On est finalement agréablement surpris : malgré la température limite insupportable, et les soupirs froids des membres de la maison de disques présents sur le shooting, c’est Tiga lui-même qui se charge de briser la glace. En fait, il suffisait de lire les paroles de Hott in Here du rappeur Nelly, un des remix les plus fameux du Canadien, pour comprendre que ce complice des frères Dewaele ( Soulwax) n’est pas le glaçon maniéré qu’on nous a présenté :  » It’s getting hot in here, so take off all your clothes « , assène le refrain (NDLR : Il commence à faire chaud, ici. Déshabillez-vous).

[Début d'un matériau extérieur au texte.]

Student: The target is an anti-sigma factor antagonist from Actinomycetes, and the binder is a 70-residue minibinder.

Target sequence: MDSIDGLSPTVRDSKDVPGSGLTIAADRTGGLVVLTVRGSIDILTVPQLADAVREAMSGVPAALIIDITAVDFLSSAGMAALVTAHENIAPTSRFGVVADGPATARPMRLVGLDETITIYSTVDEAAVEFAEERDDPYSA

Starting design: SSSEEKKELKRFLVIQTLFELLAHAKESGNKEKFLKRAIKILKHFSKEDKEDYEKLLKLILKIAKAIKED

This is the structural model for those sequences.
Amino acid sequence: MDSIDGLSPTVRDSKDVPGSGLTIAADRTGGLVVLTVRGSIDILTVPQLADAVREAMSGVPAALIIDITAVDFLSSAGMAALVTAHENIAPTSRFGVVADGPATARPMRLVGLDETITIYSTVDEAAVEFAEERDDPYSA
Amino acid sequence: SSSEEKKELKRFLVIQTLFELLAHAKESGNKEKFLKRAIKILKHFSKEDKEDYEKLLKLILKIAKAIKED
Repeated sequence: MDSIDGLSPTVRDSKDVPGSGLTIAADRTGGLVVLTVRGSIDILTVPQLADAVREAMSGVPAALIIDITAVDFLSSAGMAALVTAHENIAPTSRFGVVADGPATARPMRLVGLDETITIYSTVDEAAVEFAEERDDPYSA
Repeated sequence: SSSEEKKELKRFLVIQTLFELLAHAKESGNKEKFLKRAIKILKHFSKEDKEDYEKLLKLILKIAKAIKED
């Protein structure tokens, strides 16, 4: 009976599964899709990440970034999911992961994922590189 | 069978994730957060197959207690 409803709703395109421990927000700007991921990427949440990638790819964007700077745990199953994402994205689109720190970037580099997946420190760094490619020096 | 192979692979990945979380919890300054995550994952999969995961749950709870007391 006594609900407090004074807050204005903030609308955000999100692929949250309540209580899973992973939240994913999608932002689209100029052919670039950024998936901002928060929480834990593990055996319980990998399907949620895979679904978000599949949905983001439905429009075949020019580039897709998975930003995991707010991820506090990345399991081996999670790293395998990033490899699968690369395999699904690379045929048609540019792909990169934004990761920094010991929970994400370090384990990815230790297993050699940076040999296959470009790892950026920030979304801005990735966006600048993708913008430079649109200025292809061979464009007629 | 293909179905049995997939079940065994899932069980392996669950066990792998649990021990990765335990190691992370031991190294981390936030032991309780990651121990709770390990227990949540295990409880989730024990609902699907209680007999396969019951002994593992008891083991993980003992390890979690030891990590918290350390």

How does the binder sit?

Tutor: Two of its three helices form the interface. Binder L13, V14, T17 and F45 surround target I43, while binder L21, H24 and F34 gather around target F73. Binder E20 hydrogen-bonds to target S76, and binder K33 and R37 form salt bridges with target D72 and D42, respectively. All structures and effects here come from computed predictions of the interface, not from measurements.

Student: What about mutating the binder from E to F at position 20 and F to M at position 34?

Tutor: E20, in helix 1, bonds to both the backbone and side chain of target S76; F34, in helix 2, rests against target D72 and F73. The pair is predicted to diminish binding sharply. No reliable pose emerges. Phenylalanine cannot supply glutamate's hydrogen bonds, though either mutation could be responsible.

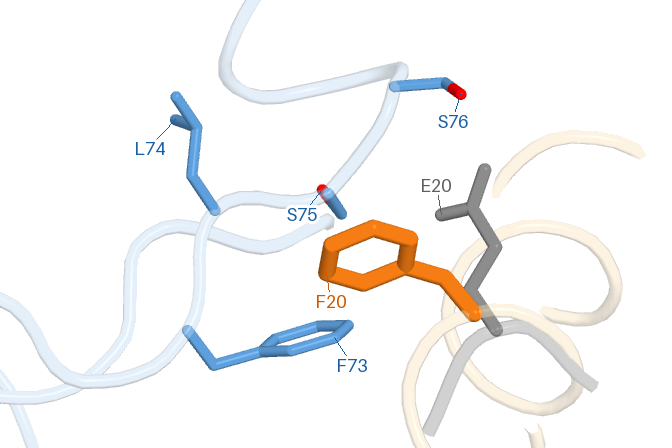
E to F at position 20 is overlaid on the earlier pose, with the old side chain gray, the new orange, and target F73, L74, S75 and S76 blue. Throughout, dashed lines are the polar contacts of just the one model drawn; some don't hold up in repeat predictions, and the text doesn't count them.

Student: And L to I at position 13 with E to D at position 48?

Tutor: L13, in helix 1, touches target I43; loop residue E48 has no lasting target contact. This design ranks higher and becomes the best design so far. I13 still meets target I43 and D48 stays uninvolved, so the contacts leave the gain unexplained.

Pince-sans-rire ( » n’oubliez pas d’écrire que je suis supérieurement intelligent « ), gentiment ironique, il se prête à fond au jeu, pendant six heures. S’enthousiasme des fringues que notre styliste, a sélectionnées, minaude à peine quand le photographe le fait asseoir dans un canapé souillé, mange toute la viande de sa pizza ( » Oui, j’aime la viande, pourquoi ? « ), feinte entre deux prises, répond spontanément à nos questions alors qu’on nous avait prévenu :  » Tiga ne donnera pas d’interviews.  »

Question de style

Prolixe le Tiga, en réalité. Sur son rapport à la mode, entre autres. Pas désintéressé si l’on en juge par sa silhouette, ce jour-là. Manteau en laine à chevrons noir et blanc, cardigan noir, sac Louis Vuitton collection Damier Graphite, gants en cuir Bottega Veneta, montre Audemars Piguet or età Nike rouges.  » Chic with a twist « , comme on dit dans la langue de Paul Smith. Pas fashion victim pour autant.  » Contrairement à une femme, un homme qui fait trop attention à son look, qui se prend trop au sérieux n’est pas séduisant, dit-il. Le tout c’est de raconter quelque chose à travers tes vêtements. C’est ça la différence entre la fashion et le style.  » Pas mal. Ses designers préférés ? Raf Simons, Reï Kawakubo pour Comme des Garçons, Dior Homme ( » quand c’était Hedi Slimane « ), Kris Van Assche ( » pour sa propre marque « ), et APC (pour les basiques). Que du pointu.  » Mon style est beaucoup plus conservateur qu’avant, remarque-t-il en franglais. J’aime de plus en plus la simplicité, voire un certain minimalisme.  » Surprise encore, de la part de ce DJ qui avance glam et khôlé dans ses clips,  » ridicule comme un minet Star Ac’  » ( Libération), parfois kitsch comme une note de proto-synthétiseur new wave.  » Quand tu es artiste, tu as la chance de pouvoir te métamorphoser. Ça m’amuse, c’est tout.  » Car, lui,  » the real lui  » dirait-il, trouve ses références esthétiques favorites du côté du Patient anglais ou du Humphrey Bogart de Casablanca. Des classiques old school qu’il aime saupoudrer de sel légèrement glitter,  » pour la ponctuation. J’aime les combinaisons subtilement bizarres. C’est comme pour ma musique à la fois pop, disco, techno, je n’aime pas le purisme « . On a donc décidé de casser l’image qu’il donne généralement de lui dans les médias. En allant chercher  » the real lui « , donc. Un gars qui ne crâne pas, qui opte pour les belles matières plus que pour les mauvaises manières. Un esthète. Un gentil dandy. Un bon p’Tiga.